INSTRUCTIONS TO FOLLOW:
Under this line are records; the part from the line containing "Reply: The starting" through the line containing "A glycine, the" should be repeated exactly. Please exclude pictures.

SUPPLIED DATA:
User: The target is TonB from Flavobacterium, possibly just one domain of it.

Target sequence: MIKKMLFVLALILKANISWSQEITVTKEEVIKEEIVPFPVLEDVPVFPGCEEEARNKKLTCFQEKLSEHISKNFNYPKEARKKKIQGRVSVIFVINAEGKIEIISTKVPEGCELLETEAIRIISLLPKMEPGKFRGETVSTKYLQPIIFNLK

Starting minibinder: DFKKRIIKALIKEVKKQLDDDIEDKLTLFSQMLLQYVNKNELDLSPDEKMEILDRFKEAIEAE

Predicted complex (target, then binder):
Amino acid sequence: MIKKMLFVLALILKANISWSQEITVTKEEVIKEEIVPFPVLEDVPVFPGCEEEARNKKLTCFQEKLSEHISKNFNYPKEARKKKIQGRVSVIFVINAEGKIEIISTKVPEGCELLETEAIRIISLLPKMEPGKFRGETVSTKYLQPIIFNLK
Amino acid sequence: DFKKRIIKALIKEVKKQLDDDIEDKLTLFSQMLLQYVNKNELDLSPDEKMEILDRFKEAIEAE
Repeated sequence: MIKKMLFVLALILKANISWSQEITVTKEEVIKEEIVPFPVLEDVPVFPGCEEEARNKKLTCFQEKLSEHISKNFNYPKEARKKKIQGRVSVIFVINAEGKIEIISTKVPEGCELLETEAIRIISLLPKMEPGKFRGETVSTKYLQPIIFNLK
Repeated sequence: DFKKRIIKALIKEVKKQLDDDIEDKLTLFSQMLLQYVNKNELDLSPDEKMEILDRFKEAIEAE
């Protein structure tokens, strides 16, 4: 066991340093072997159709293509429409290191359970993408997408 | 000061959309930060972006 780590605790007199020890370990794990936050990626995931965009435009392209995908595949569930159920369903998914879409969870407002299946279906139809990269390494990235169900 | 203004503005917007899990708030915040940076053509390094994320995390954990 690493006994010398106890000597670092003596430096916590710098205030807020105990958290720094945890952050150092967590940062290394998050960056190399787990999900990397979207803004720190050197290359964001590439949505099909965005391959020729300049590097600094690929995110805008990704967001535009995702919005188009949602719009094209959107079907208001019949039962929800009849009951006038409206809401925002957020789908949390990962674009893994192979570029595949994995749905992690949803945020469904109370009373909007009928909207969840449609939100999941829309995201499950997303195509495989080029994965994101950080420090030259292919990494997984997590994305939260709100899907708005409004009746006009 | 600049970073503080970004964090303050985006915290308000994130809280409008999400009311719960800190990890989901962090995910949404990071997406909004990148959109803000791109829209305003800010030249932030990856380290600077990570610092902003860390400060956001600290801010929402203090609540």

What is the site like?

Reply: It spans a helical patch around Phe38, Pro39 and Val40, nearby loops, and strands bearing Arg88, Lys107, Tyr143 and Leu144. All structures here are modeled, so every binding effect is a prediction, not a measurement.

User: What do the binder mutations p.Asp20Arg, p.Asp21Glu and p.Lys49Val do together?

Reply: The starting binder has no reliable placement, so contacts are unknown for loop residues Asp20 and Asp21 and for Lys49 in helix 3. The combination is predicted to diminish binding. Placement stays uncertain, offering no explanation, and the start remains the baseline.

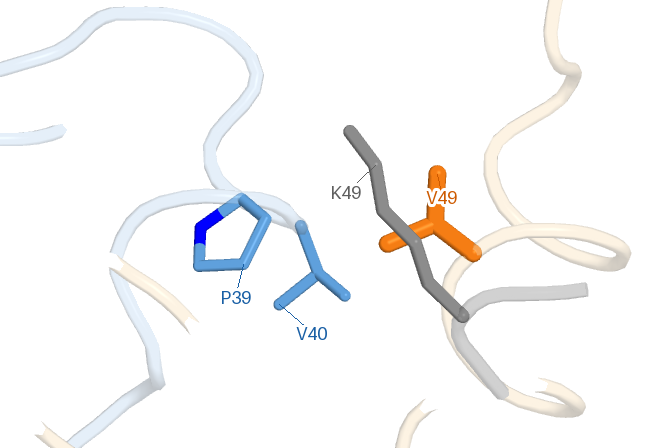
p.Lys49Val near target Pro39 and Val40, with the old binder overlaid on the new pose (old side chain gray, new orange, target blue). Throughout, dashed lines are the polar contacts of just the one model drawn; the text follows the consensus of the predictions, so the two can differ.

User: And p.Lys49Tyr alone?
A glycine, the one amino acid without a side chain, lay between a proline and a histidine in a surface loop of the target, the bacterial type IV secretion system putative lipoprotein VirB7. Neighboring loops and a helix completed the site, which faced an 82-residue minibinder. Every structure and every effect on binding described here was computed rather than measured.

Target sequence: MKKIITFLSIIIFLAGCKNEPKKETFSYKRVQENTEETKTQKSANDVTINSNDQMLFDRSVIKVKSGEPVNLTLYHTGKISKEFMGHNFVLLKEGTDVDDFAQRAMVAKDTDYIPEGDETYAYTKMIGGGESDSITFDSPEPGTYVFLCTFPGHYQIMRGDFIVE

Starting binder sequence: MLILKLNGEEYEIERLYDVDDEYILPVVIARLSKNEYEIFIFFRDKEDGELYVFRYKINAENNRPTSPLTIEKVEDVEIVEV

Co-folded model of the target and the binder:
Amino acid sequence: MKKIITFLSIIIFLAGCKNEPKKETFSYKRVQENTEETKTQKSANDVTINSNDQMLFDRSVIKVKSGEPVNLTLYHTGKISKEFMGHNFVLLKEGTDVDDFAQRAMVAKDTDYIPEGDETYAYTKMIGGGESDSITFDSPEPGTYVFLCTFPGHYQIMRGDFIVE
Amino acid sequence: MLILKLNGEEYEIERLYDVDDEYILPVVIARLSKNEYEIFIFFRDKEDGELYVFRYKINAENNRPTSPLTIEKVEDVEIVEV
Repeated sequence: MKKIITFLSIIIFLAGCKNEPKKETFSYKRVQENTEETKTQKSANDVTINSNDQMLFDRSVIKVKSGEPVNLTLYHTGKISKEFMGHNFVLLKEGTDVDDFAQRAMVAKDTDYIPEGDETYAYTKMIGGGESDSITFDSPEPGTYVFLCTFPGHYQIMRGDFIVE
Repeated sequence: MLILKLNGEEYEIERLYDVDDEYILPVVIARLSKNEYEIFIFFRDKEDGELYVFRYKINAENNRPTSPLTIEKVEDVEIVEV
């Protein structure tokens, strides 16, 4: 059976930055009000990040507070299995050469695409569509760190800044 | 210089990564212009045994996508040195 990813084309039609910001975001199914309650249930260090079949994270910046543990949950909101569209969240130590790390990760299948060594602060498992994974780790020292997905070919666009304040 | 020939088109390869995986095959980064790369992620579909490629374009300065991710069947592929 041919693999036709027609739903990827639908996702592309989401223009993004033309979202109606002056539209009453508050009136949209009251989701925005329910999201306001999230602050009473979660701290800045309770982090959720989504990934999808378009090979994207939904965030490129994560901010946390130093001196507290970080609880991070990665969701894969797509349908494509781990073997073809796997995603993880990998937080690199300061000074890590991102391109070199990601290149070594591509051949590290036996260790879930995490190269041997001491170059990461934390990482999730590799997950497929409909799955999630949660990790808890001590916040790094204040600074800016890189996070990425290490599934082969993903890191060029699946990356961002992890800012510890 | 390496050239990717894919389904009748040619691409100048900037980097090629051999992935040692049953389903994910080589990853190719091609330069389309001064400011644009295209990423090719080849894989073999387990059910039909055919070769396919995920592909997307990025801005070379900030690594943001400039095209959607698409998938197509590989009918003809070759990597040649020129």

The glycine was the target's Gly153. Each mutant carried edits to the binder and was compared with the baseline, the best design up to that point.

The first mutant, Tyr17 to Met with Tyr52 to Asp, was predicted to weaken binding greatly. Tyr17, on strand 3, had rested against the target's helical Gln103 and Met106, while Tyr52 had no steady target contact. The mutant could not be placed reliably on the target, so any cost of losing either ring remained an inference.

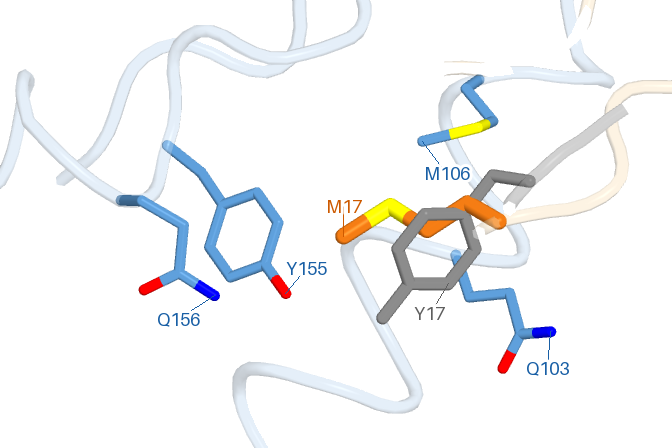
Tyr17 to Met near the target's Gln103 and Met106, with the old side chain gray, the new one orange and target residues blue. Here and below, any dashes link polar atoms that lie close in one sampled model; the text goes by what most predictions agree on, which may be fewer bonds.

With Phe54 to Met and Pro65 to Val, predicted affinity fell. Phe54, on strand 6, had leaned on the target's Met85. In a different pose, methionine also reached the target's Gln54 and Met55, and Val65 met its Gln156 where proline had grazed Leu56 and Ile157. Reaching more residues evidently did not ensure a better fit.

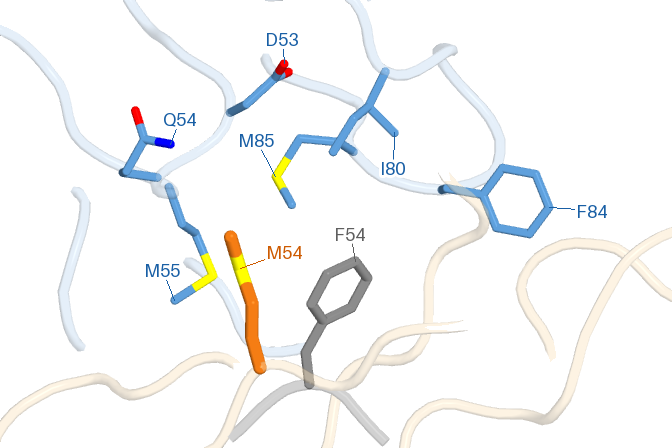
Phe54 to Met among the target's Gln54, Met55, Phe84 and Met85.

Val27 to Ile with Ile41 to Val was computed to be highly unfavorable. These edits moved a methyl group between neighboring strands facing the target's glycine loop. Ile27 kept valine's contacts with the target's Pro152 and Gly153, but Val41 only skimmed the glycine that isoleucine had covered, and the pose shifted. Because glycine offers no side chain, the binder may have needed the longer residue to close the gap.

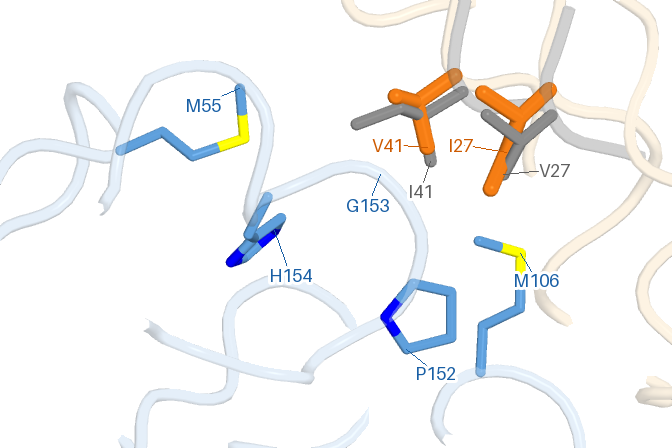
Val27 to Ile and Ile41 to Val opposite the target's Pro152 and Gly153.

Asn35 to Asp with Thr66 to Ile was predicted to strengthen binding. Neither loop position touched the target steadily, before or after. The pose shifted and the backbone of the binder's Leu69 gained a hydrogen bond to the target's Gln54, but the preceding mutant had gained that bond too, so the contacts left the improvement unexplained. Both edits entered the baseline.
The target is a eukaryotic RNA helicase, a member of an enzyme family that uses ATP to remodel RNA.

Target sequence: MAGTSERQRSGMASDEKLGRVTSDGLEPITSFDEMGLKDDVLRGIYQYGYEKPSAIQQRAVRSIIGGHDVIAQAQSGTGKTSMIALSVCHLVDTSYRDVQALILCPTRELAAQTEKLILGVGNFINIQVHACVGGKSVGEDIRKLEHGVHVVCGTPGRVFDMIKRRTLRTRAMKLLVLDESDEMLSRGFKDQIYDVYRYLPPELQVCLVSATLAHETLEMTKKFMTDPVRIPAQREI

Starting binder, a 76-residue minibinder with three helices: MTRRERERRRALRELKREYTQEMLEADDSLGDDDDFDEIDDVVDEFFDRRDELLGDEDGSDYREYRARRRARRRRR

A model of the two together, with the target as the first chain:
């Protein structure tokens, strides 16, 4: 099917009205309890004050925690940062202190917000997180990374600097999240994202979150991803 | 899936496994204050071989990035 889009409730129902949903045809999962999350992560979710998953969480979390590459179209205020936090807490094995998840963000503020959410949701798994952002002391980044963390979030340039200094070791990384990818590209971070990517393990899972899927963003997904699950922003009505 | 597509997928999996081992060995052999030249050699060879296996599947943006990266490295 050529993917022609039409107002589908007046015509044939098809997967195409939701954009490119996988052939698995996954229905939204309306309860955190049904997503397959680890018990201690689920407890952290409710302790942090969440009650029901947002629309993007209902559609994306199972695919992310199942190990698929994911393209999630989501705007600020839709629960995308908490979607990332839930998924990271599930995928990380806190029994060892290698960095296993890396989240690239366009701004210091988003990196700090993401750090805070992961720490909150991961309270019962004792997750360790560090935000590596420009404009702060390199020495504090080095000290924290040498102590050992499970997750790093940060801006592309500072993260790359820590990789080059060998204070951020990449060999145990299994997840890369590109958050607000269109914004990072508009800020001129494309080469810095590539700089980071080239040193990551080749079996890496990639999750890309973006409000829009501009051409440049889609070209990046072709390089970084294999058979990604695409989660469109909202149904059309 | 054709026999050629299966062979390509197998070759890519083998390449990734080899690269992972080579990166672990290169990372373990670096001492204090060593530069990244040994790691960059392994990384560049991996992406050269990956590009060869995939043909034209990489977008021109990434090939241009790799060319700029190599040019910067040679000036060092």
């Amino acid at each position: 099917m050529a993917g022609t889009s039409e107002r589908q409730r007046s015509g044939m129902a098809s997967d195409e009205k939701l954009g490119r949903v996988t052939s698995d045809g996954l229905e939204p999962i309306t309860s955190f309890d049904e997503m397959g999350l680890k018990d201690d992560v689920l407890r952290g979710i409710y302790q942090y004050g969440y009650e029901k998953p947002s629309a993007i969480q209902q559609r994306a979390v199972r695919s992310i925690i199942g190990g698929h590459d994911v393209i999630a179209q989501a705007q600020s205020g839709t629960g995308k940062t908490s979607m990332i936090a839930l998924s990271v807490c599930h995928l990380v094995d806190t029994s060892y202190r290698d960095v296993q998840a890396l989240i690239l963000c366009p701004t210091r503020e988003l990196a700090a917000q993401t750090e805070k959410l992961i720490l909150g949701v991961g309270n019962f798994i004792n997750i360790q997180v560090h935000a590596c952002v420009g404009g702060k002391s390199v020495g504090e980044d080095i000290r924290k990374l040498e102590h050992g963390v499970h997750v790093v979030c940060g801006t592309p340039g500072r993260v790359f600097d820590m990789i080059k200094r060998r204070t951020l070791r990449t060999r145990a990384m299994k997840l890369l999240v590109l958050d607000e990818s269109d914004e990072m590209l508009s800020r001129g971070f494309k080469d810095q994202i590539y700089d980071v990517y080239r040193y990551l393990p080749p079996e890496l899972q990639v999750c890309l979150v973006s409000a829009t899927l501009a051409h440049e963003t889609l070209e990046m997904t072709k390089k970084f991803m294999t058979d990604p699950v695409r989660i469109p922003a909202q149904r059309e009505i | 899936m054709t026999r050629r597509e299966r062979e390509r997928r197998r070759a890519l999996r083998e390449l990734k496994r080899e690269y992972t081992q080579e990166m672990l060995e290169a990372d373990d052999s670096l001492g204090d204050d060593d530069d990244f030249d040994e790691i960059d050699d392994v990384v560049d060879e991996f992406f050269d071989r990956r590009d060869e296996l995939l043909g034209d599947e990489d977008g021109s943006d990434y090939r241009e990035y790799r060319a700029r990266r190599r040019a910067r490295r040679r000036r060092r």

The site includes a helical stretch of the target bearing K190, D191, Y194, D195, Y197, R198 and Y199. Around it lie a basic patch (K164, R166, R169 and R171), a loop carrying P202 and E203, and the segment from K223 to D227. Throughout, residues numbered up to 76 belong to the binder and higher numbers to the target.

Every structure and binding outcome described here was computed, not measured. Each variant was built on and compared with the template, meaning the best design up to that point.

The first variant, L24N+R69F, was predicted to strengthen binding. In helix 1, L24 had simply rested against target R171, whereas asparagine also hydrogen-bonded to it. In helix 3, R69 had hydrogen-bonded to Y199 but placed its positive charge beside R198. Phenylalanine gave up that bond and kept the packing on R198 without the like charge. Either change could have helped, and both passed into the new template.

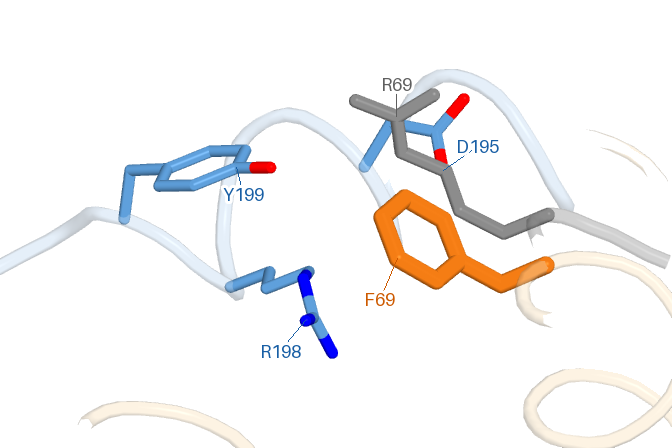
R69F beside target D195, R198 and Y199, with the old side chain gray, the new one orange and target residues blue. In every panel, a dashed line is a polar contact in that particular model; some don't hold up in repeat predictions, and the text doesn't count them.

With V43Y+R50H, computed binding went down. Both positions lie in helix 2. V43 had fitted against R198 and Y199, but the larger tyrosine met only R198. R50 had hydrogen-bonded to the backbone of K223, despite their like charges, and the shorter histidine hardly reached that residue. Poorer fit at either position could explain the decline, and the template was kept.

EXERCISE OUTPUT:
Reply: The starting binder has no reliable placement, so contacts are unknown for loop residues Asp20 and Asp21 and for Lys49 in helix 3. The combination is predicted to diminish binding. Placement stays uncertain, offering no explanation, and the start remains the baseline.

p.Lys49Val near target Pro39 and Val40, with the old binder overlaid on the new pose (old side chain gray, new orange, target blue). Throughout, dashed lines are the polar contacts of just the one model drawn; the text follows the consensus of the predictions, so the two can differ.

User: And p.Lys49Tyr alone?
A glycine, the one amino acid without a side chain, lay between a proline and a histidine in a surface loop of the target, the bacterial type IV secretion system putative lipoprotein VirB7. Neighboring loops and a helix completed the site, which faced an 82-residue minibinder. Every structure and every effect on binding described here was computed rather than measured.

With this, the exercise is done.